Binary star in the constellation Telescopium

HD 177365 is a visual binary located in the southern constellation Telescopium. It has an apparent magnitude of 6.27, placing it near the limit for naked eye visibility, even under ideal conditions. Gaia DR3 parallax measurements imply a distance of 373 light-years and it is currently receding with a heliocentric radial velocity of 15.5 km/s. At its current distance, HD 177365's brightness is diminished by two-tenths of a magnitude due to interstellar extinction and it has an absolute magnitude of +0.16.
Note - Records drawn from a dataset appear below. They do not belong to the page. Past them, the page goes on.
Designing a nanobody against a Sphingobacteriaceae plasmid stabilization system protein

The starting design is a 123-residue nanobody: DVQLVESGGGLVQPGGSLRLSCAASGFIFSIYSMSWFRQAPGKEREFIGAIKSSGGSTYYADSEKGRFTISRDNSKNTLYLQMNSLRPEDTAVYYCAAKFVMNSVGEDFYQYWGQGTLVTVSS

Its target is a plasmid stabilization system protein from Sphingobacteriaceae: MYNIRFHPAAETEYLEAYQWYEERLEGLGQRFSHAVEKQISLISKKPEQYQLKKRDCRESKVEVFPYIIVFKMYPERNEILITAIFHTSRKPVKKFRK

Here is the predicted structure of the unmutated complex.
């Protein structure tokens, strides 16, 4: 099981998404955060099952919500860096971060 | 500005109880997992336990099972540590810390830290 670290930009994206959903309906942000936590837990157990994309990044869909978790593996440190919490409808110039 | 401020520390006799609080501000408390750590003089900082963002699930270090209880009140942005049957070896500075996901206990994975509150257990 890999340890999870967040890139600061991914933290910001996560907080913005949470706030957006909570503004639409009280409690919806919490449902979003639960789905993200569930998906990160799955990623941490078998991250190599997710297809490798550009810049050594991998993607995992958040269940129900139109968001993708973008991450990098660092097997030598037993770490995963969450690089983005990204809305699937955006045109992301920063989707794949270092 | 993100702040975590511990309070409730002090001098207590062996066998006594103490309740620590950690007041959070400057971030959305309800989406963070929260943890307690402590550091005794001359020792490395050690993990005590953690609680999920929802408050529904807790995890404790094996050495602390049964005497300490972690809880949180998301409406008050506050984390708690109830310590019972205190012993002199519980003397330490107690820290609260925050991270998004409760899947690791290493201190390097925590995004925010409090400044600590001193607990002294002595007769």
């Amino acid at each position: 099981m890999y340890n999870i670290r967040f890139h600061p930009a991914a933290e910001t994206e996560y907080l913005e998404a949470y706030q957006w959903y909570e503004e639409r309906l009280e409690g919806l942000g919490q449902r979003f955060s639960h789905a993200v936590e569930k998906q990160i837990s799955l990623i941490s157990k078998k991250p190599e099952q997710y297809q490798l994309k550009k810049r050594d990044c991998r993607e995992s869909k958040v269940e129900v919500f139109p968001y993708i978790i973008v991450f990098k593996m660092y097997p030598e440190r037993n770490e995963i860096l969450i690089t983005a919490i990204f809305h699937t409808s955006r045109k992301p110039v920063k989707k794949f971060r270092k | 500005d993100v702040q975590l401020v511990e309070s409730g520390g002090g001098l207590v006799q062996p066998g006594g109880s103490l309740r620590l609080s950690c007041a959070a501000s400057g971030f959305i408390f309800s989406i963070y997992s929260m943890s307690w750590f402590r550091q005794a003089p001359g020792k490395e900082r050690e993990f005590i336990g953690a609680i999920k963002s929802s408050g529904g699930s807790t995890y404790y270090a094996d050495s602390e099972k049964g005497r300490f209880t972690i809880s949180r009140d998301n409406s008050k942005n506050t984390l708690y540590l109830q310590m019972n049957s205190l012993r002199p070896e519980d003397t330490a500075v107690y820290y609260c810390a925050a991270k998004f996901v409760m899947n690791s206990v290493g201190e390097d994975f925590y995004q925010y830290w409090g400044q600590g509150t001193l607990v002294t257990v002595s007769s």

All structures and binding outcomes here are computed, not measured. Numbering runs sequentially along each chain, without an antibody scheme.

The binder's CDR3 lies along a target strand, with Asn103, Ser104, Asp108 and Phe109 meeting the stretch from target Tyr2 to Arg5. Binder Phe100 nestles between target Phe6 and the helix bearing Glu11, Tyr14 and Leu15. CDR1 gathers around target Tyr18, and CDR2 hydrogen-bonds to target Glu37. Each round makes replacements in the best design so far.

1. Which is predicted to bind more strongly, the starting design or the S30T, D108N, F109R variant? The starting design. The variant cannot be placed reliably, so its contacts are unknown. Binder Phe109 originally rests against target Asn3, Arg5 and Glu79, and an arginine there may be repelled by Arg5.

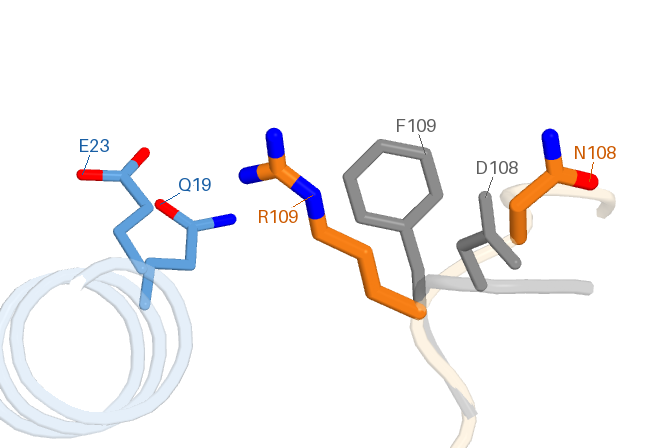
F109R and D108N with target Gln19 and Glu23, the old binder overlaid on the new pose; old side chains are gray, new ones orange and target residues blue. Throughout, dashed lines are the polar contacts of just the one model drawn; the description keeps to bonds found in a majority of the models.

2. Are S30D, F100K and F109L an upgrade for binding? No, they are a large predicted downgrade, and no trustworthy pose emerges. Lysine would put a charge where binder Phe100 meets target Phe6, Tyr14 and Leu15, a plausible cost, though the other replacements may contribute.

The binarity of the system was first noticed in a 1996 United States Naval Observatory survey. A Hipparcos proper motion survey published in 2006 catalogued the primary as a probable astrometric binary with an 89.6% chance. HD 177365 B, the companion, is a 16th magnitude star located 101.3" away along a position angle of 218° as of 2015.

The visible component has a stellar classification of B9 V, indicating that it is an ordinary B-type main-sequence star that is generating energy via hydrogen fusion. It has 3.05 times the mass of the Sun and 3.33 times the radius of the Sun. It radiates 119 times the luminosity of the Sun from its photosphere at an effective temperature of 11557 K. HD 177365 A is slightly metal deficient with an iron abundance 78% that of the Sun's ([Fe/H] = −0.11) and it is estimated to be 226 million years old.